Hardy nodded. “I’ll write it down when I get home. But there’s one other name we’ve left out here that I thought you’d enjoy.”
“Who’s that?”
“Canetta.”
Hardy succeeded in surprising Freeman so rarely that when he did so, as now, he derived a disproportionate pleasure from it. Now the old man’s eyes narrowed with interest. “So how are you playing him?”
“I’m thinking he might tell me a lie. I’m thinking he’s too involved too soon.”
A satisfied nod. “You know, just when I think you’re getting soft . . .”
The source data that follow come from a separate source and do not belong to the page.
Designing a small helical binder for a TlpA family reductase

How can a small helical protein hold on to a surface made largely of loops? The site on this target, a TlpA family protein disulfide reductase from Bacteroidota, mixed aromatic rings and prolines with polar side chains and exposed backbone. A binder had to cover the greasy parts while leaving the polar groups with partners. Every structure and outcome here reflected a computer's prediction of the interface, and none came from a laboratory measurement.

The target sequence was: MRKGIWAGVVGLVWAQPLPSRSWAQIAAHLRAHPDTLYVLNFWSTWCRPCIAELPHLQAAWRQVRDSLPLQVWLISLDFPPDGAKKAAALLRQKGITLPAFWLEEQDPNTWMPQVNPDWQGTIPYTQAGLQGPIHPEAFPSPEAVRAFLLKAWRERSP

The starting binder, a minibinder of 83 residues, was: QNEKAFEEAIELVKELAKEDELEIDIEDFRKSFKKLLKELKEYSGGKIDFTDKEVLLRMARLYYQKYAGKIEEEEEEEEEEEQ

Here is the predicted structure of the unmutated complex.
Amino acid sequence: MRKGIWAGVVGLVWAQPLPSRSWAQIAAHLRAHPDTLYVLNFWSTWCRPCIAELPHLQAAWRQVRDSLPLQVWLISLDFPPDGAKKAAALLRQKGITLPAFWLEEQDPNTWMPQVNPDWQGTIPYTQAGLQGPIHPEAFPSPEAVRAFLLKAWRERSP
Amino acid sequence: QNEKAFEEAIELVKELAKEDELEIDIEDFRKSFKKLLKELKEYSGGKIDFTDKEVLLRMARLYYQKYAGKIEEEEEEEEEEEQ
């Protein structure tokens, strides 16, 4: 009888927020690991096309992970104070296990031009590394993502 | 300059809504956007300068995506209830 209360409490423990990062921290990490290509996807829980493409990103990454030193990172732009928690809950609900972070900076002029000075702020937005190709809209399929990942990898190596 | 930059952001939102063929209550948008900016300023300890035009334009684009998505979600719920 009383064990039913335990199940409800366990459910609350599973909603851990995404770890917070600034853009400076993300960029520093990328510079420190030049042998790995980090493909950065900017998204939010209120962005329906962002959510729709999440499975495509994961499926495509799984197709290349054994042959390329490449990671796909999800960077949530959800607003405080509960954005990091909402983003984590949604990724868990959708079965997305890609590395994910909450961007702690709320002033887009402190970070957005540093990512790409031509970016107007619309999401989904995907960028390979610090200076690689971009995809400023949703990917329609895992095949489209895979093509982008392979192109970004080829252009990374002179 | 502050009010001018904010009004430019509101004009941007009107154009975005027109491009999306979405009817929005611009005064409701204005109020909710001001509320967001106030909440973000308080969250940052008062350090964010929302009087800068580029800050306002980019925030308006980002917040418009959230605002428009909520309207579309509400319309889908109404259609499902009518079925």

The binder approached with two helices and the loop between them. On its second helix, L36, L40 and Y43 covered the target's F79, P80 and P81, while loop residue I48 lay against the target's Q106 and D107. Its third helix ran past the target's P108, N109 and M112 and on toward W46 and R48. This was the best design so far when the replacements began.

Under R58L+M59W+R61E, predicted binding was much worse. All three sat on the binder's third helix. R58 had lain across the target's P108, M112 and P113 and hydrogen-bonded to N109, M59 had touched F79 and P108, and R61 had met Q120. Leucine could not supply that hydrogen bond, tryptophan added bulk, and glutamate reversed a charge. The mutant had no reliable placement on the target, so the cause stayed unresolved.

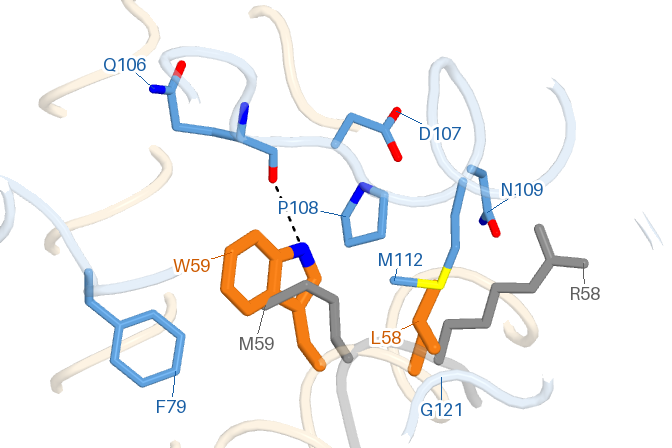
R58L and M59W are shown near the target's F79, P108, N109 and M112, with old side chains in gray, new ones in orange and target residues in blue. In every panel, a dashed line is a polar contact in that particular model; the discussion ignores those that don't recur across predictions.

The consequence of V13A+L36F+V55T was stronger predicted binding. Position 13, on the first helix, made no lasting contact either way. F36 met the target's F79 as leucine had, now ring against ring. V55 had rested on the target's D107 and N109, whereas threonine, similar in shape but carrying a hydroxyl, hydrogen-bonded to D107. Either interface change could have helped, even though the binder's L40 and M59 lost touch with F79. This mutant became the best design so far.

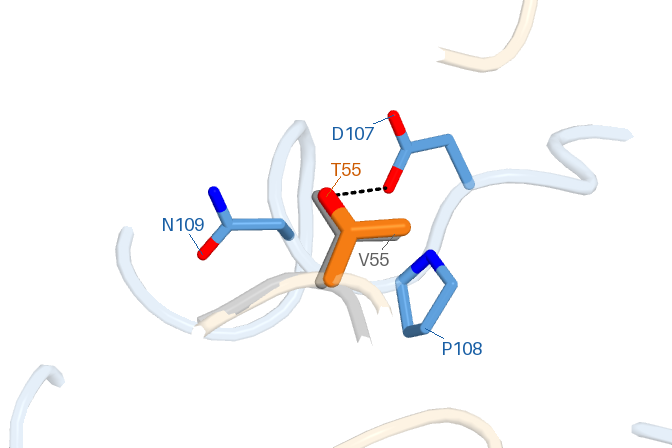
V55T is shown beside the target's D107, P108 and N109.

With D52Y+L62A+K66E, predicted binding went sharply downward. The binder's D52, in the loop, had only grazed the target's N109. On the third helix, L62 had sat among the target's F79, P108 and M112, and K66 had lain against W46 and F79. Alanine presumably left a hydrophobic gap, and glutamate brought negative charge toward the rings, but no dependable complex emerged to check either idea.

“It’s a long shot,” Hardy admitted. “But he walked a beat near her place, he provided security at some functions for both Pierce and Bree, he let her off on a DUI . . .”
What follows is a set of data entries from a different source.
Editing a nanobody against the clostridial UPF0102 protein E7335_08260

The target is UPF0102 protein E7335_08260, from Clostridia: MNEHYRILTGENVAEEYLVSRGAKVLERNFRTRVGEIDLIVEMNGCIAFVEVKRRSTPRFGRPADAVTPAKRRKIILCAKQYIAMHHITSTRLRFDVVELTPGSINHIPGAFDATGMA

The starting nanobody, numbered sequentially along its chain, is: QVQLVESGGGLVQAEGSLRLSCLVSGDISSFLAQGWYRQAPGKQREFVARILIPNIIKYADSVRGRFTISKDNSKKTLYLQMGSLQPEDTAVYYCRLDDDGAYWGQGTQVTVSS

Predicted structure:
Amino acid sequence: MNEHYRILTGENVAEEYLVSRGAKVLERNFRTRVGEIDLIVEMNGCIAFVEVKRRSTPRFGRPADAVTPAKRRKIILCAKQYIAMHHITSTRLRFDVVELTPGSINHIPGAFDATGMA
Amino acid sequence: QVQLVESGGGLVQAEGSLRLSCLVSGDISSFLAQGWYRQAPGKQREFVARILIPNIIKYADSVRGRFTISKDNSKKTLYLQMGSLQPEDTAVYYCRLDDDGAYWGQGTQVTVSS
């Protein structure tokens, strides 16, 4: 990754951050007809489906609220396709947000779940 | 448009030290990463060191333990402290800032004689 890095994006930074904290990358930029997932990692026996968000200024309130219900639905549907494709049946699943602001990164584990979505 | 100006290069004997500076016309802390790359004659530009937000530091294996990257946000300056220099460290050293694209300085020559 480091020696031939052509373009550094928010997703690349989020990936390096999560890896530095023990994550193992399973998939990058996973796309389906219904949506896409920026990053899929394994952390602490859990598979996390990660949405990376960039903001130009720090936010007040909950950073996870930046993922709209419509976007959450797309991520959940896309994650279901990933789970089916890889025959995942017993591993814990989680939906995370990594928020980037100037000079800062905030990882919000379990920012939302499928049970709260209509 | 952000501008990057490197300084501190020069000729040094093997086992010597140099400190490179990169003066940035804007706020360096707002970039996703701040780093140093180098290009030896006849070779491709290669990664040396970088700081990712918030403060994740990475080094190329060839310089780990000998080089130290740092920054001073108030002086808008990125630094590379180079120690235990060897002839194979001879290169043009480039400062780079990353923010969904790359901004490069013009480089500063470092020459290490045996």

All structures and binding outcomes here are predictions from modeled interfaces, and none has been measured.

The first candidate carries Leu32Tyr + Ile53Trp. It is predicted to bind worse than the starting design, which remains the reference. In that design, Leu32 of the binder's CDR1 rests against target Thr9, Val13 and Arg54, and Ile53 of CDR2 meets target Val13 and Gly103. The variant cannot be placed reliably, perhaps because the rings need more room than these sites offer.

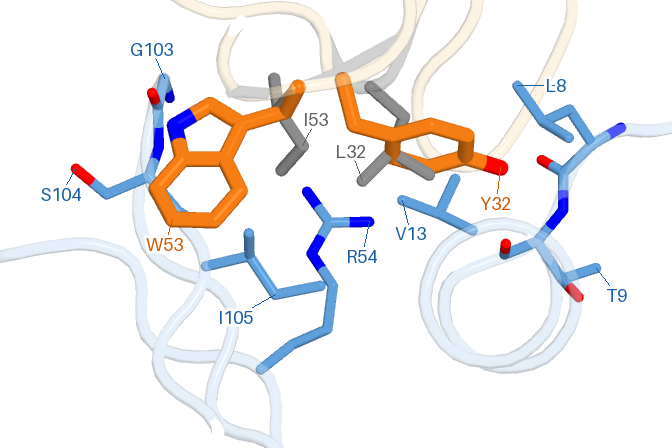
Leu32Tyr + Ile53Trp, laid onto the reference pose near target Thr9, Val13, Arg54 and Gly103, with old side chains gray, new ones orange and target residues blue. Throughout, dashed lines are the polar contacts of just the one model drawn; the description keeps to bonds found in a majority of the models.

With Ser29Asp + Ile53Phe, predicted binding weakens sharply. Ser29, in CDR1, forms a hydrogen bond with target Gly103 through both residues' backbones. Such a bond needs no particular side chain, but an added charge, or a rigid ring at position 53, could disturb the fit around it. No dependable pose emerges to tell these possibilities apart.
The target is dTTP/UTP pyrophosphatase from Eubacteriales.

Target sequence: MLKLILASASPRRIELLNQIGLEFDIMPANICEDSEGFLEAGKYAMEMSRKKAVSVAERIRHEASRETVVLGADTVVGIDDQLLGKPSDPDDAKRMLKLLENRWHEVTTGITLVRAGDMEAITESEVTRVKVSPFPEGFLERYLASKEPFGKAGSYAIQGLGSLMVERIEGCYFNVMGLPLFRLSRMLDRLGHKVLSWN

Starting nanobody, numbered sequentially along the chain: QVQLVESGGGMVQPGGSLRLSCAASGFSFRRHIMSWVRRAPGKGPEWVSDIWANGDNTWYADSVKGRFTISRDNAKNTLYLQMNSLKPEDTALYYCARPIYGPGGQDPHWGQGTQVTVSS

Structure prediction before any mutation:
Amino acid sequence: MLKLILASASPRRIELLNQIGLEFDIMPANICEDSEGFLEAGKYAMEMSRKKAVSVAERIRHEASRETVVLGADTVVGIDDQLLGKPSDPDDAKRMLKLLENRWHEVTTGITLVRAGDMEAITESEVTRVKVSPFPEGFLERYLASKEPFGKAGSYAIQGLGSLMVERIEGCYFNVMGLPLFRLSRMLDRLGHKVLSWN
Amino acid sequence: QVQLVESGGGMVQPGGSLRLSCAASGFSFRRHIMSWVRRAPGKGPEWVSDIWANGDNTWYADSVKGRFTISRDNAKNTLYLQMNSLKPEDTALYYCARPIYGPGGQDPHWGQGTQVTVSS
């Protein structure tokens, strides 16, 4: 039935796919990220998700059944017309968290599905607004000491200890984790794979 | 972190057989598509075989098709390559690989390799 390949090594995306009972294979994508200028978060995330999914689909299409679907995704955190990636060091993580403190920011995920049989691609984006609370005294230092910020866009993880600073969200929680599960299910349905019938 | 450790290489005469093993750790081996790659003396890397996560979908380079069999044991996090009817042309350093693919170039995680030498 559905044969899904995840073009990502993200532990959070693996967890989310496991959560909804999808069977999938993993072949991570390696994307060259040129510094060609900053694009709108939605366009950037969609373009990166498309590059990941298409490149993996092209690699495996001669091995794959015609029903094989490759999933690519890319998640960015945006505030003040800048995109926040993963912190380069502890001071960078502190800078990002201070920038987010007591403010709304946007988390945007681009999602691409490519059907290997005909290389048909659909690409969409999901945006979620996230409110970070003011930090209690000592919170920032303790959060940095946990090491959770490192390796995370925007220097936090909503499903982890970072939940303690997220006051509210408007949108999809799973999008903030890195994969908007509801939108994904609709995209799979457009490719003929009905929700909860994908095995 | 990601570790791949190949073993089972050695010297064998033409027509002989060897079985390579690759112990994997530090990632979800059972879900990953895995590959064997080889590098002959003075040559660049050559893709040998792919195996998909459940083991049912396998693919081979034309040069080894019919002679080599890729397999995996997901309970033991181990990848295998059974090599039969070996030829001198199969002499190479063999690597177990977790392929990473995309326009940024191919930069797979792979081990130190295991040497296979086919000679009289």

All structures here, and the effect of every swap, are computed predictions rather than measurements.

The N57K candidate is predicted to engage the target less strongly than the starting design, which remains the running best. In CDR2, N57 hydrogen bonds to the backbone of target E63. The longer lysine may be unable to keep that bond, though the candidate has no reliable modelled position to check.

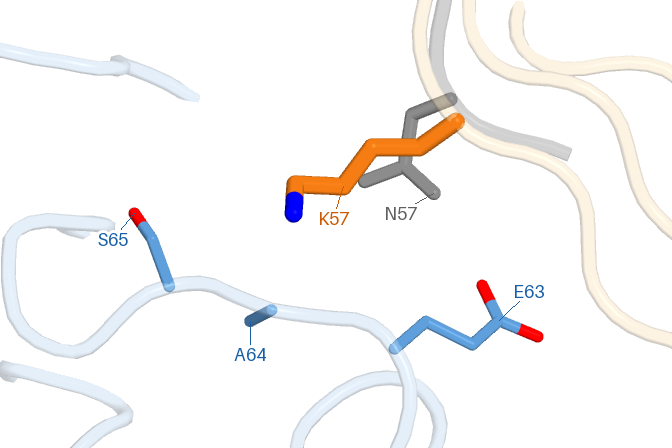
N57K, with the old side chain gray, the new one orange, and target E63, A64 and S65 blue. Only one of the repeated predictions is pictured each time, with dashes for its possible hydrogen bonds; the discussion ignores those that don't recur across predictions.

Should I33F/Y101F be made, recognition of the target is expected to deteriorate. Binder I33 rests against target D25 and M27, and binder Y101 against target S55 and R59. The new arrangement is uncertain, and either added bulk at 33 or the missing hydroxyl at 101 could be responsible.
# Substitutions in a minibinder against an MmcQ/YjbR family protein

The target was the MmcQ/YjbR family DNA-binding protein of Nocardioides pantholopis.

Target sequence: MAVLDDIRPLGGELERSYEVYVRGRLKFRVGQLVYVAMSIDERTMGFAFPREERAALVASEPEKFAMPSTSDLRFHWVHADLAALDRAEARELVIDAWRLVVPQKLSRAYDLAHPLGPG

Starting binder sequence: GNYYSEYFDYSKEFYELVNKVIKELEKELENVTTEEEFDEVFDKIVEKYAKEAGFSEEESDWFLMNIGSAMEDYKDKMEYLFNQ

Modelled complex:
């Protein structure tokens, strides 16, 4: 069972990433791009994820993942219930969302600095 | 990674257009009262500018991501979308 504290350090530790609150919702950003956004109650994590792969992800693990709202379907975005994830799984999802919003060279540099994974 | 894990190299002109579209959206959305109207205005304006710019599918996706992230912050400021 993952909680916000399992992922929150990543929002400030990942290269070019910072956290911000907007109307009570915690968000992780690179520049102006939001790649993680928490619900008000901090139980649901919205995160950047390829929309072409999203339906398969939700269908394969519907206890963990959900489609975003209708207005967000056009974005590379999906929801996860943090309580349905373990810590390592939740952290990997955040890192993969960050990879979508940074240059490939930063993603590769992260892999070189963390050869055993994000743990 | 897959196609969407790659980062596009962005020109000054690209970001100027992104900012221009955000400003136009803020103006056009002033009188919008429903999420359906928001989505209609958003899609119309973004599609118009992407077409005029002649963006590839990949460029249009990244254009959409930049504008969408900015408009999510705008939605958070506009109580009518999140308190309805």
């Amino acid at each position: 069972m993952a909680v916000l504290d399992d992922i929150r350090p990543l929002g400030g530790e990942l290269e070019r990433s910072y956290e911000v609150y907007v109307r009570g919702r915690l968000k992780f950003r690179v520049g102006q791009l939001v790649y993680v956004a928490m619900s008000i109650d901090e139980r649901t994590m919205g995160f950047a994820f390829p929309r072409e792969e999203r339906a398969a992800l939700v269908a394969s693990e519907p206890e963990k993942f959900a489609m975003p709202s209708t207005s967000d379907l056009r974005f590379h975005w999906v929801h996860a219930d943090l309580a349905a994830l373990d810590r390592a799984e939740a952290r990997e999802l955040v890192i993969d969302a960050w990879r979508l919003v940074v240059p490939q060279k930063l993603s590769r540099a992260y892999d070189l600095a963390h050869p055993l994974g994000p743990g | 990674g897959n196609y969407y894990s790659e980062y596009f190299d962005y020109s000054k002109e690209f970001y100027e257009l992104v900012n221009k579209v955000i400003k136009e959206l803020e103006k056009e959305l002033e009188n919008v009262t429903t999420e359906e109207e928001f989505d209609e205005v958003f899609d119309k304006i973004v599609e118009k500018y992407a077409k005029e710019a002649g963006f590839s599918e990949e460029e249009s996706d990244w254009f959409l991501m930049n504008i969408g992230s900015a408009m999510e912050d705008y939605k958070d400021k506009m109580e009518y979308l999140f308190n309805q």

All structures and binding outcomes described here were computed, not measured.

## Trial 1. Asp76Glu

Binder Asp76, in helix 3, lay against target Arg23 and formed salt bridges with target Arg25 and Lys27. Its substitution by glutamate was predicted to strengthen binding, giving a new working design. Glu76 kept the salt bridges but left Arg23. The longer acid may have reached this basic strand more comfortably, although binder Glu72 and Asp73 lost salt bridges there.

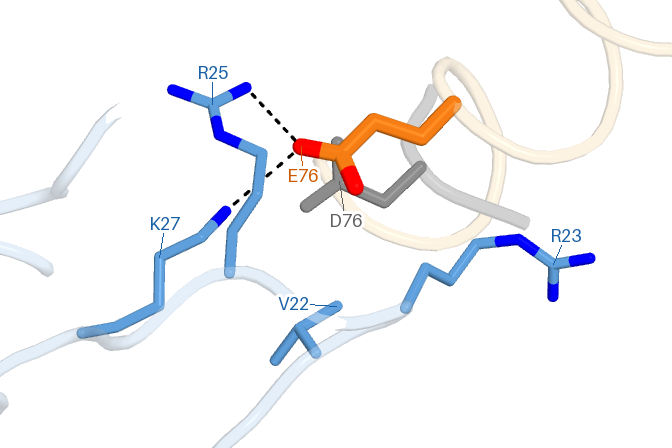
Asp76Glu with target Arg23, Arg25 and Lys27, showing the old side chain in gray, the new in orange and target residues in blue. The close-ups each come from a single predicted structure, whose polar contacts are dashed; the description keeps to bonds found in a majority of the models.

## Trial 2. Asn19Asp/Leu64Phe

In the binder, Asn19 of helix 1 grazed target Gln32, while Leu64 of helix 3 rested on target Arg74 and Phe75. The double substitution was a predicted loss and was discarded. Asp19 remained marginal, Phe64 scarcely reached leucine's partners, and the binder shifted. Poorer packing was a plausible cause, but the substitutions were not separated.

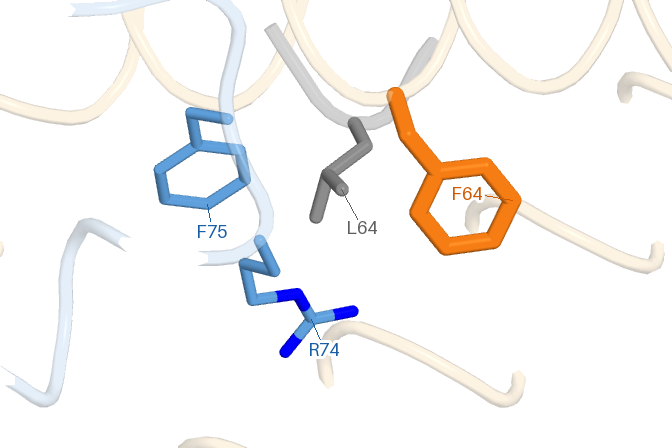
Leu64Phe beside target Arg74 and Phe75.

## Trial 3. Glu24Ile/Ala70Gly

Freeman’s bushy eyebrows shot up. “That’s real.”
“Real enough. They also had several curbside conversations. ”
“Several?” A beat. “All of them curbside?”
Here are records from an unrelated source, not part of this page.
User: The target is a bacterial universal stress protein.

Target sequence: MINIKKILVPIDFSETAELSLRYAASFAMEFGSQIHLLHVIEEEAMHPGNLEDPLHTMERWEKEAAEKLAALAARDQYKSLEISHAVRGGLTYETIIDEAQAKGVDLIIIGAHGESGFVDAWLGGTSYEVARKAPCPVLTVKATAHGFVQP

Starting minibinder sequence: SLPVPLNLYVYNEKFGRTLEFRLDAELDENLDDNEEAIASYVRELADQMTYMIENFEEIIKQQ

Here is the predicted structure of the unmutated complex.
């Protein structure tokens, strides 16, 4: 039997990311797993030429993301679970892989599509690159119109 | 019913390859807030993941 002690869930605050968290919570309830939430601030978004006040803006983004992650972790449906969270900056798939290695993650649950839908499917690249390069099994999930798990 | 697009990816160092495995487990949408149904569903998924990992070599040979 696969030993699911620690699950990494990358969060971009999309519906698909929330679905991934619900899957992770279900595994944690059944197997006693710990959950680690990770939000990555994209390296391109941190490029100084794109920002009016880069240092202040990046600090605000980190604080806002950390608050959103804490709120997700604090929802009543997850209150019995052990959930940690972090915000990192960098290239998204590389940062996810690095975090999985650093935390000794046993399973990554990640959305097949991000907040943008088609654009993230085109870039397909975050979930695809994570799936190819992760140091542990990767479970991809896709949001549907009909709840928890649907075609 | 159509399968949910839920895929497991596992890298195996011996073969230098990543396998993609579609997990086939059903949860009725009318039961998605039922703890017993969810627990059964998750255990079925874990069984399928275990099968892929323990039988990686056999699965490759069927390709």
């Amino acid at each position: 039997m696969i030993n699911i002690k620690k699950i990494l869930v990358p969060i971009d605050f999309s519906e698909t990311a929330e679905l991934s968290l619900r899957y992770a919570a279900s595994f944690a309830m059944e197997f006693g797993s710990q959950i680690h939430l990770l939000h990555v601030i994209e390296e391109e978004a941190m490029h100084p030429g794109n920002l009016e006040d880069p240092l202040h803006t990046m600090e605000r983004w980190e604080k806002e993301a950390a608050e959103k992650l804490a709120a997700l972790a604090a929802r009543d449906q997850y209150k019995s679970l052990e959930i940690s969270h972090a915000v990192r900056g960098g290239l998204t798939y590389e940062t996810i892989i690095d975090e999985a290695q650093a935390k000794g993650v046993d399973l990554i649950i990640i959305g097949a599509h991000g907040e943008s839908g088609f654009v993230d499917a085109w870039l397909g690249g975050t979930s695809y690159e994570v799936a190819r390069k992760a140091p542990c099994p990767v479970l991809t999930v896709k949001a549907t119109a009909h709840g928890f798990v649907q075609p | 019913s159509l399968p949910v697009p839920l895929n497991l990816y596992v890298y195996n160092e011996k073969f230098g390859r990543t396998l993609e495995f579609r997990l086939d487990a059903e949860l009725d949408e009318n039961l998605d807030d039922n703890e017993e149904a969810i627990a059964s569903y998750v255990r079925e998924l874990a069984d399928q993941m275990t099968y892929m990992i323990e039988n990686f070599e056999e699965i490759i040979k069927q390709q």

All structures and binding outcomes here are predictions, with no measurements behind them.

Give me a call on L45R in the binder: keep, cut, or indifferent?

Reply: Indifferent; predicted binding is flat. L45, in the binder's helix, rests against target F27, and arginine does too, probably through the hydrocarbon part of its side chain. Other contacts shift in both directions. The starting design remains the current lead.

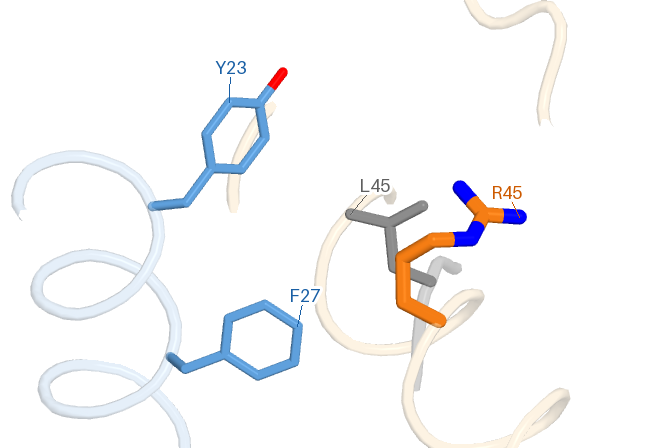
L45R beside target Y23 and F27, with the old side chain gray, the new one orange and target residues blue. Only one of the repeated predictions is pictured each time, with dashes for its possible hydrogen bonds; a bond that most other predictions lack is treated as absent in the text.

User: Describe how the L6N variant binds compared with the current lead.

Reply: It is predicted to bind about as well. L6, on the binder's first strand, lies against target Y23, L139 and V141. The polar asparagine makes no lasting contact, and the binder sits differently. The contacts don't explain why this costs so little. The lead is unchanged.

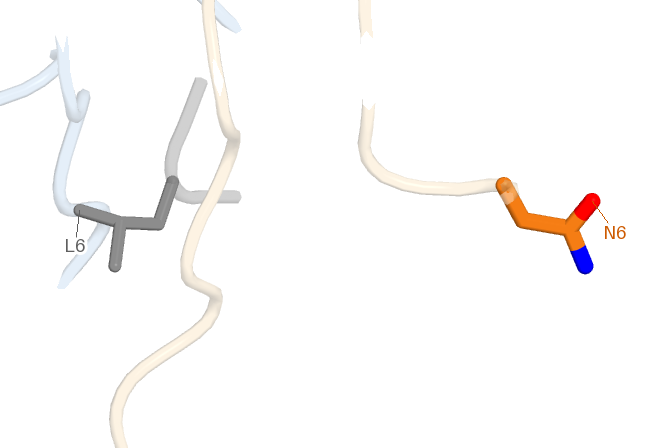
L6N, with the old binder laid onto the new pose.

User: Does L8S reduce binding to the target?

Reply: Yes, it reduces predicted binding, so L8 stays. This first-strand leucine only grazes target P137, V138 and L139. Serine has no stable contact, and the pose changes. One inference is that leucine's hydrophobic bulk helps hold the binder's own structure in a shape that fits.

“That’s what he says. But he wants me to believe he was truly infatuated with her. And maybe he was. I don’t know.”
“And so you put him to work to find her killer.”
“Or to lead me away from looking at him.”
Freeman leaned back, pulled the cigar from his mouth, looked it over critically, and popped it back in. “Sweet,” he said. “You need me here, you know I’m in.”
Hardy nodded. “I appreciate it, David. But let’s remember that whoever this is, the guy’s serious.”
A dismissive wave. “Serious, schmerious. I’ve told you a thousand times, I’m bulletproof.”
“I’ve told you a thousand times, I hate when you say that.”
Freeman grunted. “Doesn’t mean it isn’t true.”
20
She was out again.
Jim Pierce couldn’t face another society event, this one with adults wearing masks and other madness he didn’t even want to consider. Halloween. He’d begged off, as he had nine times out of ten for the past half-dozen years, fed up to the teeth with these cock-and-tail parties whose function was to make sure that his friends knew he was their friend, and they would tell by the size of the check.
Friends? He was too rich. He trusted no one. He hadn’t a friend in the world.
The last one of these parties he’d attended—it had been a year before—had pretty much sealed his decision that he wouldn’t be part of that scene anymore. This one, even for San Francisco, had been revolting.
The financial and political elite of the city were in a big, open warehouse in the South of Market area. There was often some artsyfartsy performance supposedly related to the fund-raising entity at these affairs, and that night after everyone had had a few, the main event began.
A naked couple appeared suddenly on a backlit stage. Awful, drum-pounding noise made conversation impossible. The woman began carving some kind of devil worship symbols
into the man’s back
.
Pierce had been twenty feet away, trying to talk to the district attorney and the mayor before the drums took over. What they were witnessing wasn’t being done with mirrors. The blood flowed. And that was a mere preamble.